In fact, I had considerable experience with hens on nests. When you reach into and under a hen, you should be prepared for whatever the hen may have in mind. Some hens are very docile. They may cluck a few times, but otherwise may not respond at all. Others are startled at having their business interrupted, and fly off the nest immediately. Still others believe their territory has been invaded, and protect it at all costs from such intruders. I had encountered all these responses before, and looked back on them as educational experiences.
I suggested to my five-year-old that he needed to check the hen on the nest to see if she had an egg under her. He had never encountered any hens before, and was somewhat hesitant to simply stick his hand under a strange chicken. With a fair amount of coaxing, I convinced him that it would be OK, and that an egg, if it was there, would be warm, rather than cold. With this little distraction, he was momentarily convinced that his father would not lead him astray. He thrust his trusting little hand toward the hen.
The reflexes were all perfectly in tact, and the responses were immediate. The hen pecked him on the arm as soon as his arm was close enough to peck. He jerked his arm away from the hen, and escaped to the other side of the henhouse, away from the rows of nests. Then he looked at me, as though I knew what was going to happen.
Now the real question, in this context, is whether this is really mean, or whether it is simply an object lesson designed to educate a young man.
Actually, meanness must be assessed from the state of mind of the perpetrator, in this case grandpa. The real test here is an exercise in risk assessment. I went into the henhouse with a reasonably broad set of chicken house experiences. I was familiar with some responses of many old hens, and I knew that there was some risk involved in sticking your hand under any hen on a nest. Had I said to him that there was a 30-percent chance of getting your hand pecked, he would probably not have taken the risk. I was also keenly aware that being pecked by a sitting hen was an experience to be avoided, if possible. Truth is, I did not want to stick my hand under that hen, and I encouraged a five-year-old to do it himself. While this might qualify as a mean response, it is certainly no meaner than grandma’s cold glass of water.

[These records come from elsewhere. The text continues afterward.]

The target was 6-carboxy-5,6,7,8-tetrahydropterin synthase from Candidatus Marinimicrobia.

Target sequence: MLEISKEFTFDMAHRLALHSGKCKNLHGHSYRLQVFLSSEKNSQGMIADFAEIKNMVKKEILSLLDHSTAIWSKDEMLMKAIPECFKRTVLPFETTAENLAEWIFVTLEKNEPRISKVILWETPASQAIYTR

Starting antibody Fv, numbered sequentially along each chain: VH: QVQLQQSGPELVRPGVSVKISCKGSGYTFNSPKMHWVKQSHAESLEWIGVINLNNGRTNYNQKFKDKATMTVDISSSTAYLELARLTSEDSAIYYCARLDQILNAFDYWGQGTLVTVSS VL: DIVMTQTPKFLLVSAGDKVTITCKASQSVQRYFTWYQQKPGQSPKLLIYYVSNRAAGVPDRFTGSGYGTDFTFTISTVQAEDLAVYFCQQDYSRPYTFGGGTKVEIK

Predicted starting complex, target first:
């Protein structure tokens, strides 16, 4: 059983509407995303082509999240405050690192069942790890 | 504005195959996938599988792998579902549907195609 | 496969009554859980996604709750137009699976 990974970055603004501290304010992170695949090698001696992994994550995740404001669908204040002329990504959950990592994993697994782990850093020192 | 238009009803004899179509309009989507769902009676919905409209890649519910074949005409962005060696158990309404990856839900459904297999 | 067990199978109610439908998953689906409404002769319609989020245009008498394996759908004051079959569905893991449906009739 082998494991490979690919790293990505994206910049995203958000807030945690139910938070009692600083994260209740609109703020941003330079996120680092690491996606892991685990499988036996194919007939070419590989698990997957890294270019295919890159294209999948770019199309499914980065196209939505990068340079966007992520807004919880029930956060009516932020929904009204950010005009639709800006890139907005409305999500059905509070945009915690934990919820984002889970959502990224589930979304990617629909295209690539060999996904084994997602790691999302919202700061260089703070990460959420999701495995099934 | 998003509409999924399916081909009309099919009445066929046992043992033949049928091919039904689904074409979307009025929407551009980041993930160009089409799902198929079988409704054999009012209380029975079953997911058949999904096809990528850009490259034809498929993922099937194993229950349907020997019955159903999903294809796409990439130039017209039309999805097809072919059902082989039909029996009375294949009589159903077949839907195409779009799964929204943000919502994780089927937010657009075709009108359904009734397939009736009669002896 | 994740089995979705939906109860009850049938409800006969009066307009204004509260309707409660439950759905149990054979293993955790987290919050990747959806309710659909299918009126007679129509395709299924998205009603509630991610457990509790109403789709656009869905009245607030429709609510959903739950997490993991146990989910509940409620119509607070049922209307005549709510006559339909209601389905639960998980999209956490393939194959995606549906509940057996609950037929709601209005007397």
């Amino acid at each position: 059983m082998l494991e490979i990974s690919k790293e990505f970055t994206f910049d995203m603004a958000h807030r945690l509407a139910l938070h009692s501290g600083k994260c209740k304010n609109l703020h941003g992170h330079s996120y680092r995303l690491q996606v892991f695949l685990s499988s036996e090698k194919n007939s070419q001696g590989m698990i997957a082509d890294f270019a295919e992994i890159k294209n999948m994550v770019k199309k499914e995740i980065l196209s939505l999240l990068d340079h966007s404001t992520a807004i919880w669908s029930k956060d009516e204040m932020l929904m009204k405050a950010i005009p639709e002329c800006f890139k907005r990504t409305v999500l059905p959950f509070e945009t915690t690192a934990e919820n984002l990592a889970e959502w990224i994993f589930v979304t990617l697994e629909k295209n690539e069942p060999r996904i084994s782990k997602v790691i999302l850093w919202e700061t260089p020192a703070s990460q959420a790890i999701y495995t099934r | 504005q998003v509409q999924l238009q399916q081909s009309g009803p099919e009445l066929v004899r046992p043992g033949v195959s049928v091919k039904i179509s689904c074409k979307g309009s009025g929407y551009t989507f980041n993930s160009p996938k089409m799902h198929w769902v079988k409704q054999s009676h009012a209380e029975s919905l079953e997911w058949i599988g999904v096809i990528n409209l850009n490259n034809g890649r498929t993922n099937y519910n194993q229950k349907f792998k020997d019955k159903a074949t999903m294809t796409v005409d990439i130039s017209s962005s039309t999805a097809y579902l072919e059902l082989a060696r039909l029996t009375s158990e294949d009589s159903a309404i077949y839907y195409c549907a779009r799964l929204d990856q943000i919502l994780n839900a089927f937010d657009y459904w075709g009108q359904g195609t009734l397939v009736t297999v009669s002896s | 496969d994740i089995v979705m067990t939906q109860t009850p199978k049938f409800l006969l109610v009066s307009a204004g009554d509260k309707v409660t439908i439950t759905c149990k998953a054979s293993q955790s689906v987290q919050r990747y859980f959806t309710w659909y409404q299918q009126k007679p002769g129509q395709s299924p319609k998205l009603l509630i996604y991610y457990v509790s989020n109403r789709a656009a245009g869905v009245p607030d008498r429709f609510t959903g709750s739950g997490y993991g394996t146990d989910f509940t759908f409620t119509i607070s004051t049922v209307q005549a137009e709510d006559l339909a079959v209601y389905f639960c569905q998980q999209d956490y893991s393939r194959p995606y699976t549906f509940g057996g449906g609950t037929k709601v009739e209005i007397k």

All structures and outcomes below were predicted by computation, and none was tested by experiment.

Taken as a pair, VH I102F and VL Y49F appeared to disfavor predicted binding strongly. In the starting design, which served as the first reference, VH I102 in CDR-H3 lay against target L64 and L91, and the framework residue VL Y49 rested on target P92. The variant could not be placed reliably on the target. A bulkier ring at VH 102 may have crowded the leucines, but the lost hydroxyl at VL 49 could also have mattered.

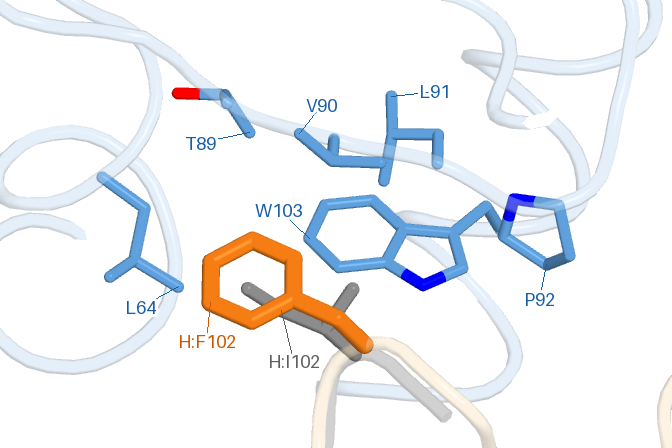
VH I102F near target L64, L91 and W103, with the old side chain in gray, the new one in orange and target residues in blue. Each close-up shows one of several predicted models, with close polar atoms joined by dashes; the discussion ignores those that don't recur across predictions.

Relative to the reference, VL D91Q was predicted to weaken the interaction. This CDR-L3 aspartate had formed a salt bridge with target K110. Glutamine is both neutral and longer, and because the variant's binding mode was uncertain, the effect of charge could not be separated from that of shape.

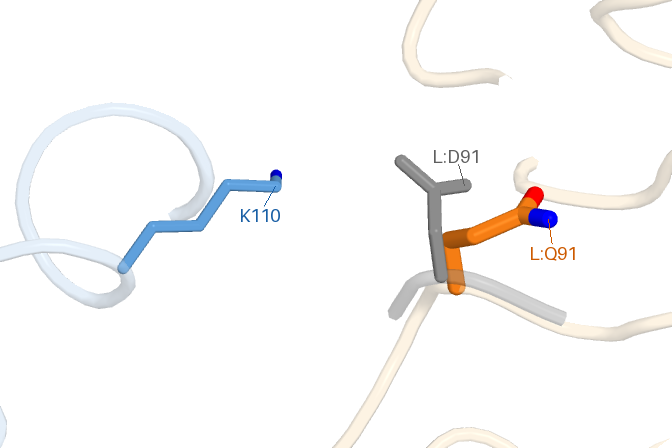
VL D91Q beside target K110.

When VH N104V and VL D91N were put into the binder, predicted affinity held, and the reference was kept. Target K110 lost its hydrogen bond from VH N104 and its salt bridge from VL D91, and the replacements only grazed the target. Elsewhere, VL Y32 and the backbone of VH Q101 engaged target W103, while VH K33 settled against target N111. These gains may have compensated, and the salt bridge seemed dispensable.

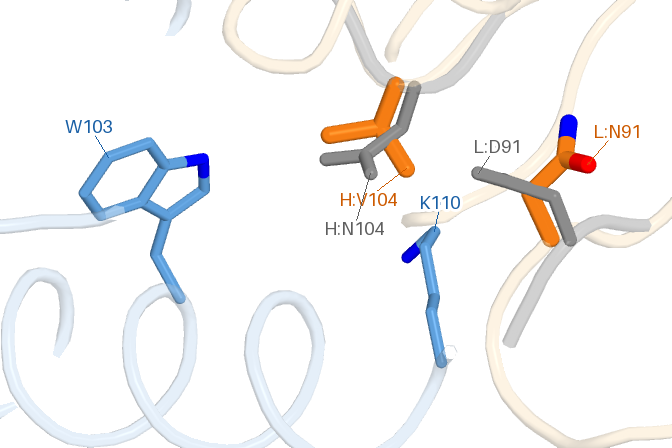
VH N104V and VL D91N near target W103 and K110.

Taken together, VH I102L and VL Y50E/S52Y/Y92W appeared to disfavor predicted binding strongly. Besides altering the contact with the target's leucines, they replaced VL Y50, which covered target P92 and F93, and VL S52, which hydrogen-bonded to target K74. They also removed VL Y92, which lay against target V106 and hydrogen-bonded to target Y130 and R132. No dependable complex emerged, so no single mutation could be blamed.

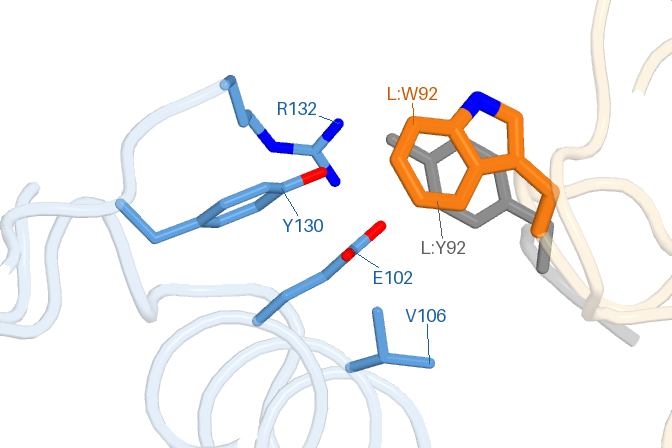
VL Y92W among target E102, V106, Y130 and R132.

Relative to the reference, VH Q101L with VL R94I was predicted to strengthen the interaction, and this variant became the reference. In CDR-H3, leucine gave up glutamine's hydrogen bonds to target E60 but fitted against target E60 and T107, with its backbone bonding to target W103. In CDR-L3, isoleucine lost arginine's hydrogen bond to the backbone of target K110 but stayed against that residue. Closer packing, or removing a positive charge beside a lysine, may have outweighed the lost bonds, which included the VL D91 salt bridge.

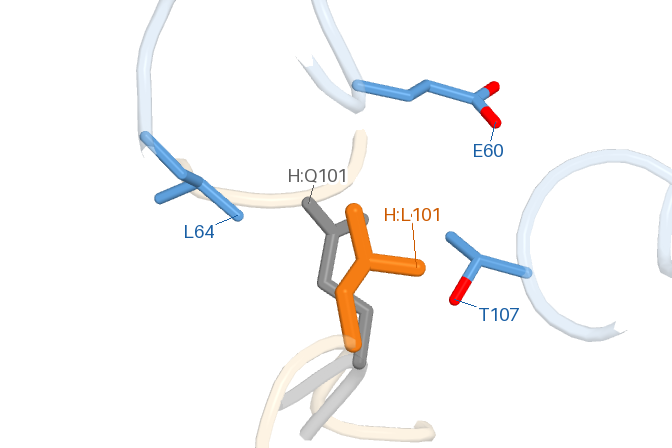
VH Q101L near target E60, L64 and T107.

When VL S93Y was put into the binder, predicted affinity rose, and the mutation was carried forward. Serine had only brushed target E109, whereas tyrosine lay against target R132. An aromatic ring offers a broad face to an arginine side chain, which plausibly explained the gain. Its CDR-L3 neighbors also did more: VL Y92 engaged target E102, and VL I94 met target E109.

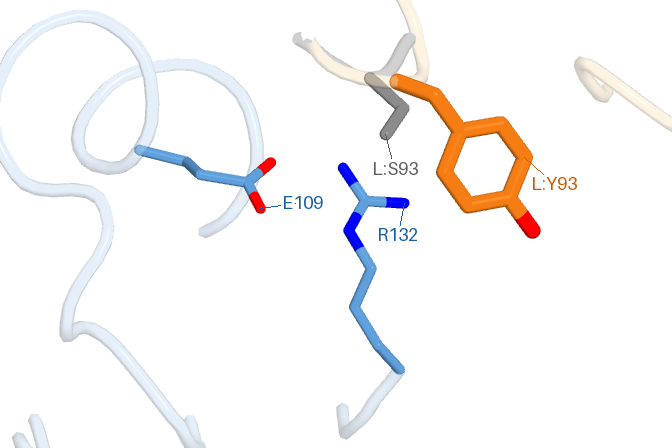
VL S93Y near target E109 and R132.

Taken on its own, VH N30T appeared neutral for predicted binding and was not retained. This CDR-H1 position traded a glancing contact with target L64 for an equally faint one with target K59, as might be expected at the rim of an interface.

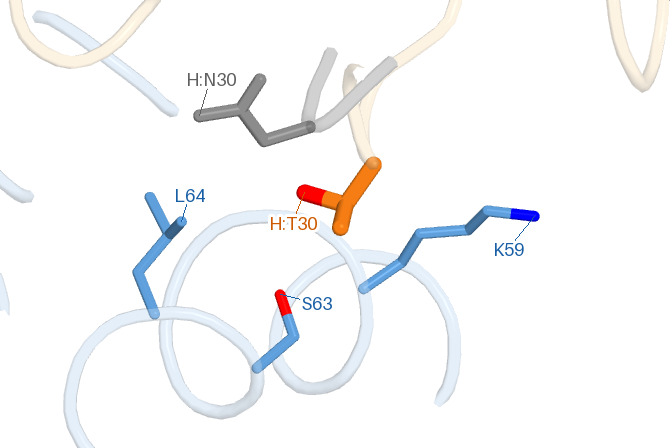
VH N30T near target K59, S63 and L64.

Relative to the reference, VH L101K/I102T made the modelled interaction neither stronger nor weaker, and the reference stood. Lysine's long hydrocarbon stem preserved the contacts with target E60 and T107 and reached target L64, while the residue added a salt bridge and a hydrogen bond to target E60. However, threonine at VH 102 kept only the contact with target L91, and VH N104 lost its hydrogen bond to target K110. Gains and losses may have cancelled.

I have subsequently determined that this formative lesson from the henhouse was just as effective as a cold glass of water. For the five-year-old, he had never stolen an egg from a hen before, and to this day he has never stuck his hand under a sitting hen again. A second lesson I learned was that my five year old son became exceedingly cautious about following my guidance for the next forty years. Finally, this son has grown up into an expert at assessing risk, and in the equities market he is an incomparable genius. In spite of his cautious skepticism about his father’s guidance, he has profited handsomely from his father’s mean-spirited Lessons from the Henhouse.